Flynn’s comments caused quite a stir and for good reason. It isn’t every day that you hear a former US Army general and national security adviser calling for a military coup d’etat against his own government. But even if you add his addled suggestion to the recent letter from a bunch of retired right-wing brass calling themselves “Flag Officers 4 America” complaining that the election was fraudulent and Joe Biden is a Marxist dictator because he reversed Trump’s executive orders, their isn’t any evidence that the military is actually interested in jumping on the QAnon bandwagon.

Still, that doesn’t mean this talk isn’t dangerous.

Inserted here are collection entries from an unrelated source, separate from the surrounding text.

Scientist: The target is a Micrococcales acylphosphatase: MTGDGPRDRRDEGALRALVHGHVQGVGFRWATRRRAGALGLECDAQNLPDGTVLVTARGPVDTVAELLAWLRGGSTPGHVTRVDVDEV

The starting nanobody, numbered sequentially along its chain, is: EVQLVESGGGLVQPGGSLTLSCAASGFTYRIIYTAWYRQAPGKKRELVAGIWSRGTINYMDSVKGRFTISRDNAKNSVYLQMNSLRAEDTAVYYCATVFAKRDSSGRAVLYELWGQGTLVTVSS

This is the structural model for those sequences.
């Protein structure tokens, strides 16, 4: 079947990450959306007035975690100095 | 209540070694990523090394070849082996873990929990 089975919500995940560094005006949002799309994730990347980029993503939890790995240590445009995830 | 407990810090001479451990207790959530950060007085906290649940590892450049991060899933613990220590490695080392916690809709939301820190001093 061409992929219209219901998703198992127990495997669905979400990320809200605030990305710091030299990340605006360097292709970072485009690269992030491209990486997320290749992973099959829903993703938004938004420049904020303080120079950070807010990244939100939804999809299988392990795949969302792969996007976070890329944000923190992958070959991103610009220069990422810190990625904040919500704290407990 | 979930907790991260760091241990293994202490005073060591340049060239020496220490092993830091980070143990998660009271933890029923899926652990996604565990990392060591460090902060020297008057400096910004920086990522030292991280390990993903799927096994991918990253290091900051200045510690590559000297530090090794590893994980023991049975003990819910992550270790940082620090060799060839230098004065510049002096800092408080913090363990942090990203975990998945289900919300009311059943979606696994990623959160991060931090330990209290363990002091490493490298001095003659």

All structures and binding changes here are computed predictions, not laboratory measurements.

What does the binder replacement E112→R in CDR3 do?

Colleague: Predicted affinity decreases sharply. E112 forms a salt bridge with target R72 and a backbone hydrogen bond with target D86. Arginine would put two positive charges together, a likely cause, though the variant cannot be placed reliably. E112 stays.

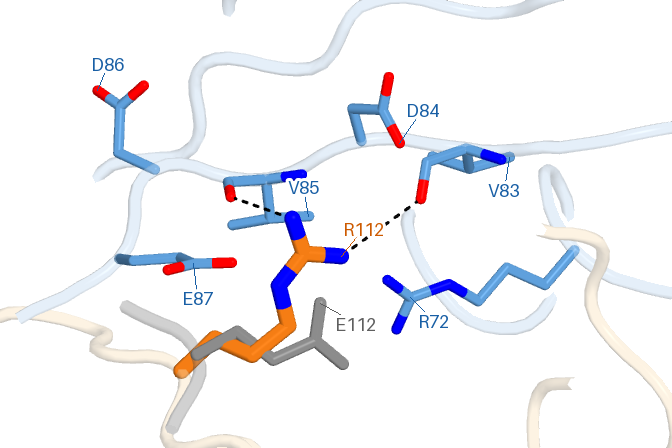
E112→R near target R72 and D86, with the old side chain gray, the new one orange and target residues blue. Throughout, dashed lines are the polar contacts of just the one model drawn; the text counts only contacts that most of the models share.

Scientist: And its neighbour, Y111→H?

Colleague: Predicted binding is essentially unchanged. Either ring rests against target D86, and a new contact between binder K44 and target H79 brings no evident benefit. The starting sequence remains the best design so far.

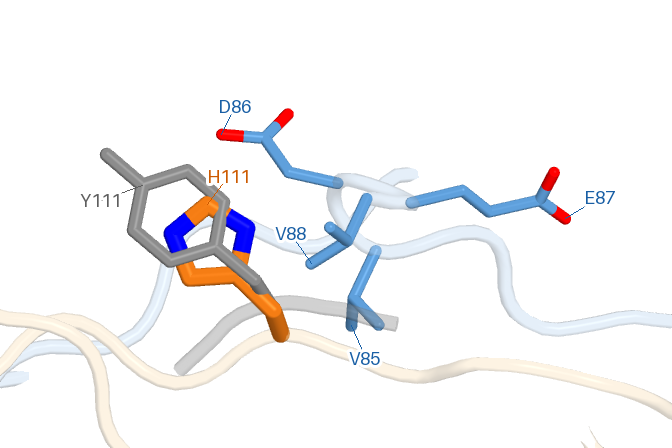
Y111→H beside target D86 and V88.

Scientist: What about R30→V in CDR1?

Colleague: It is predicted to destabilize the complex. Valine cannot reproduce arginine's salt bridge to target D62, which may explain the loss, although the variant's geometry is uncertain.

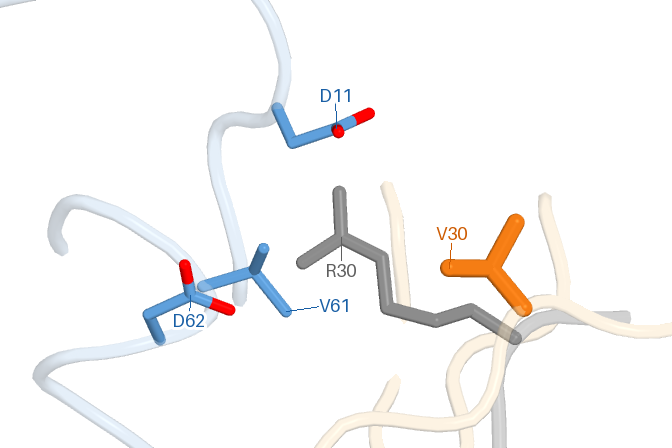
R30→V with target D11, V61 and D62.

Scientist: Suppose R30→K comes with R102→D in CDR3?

As we saw on January 6th, there are plenty of Trump followers who are willing to commit violence on his behalf. And we have Republican politicians all over the country using this new “lost cause” myth to create a system that will essentially enable legal coups going forward. The threat is dire enough that over 100 leading experts on democratic systems issued a frantic warning that unless the federal government acts to protect the electoral system, we may just lose our democracy for good.

They write:

The playbook that the Republican Party is executing at the state and national levels is very much consistent with actions taken by illiberal, anti-democratic, anti-pluralist parties in other democracies that have slipped away from free and fair elections.”

It doesn’t take a military coup to accomplish that. All it takes is for the Republicans to continue to pass laws that allow partisan hacks to overturn elections they do not win. And they are feverishly working to make that happen all over the country.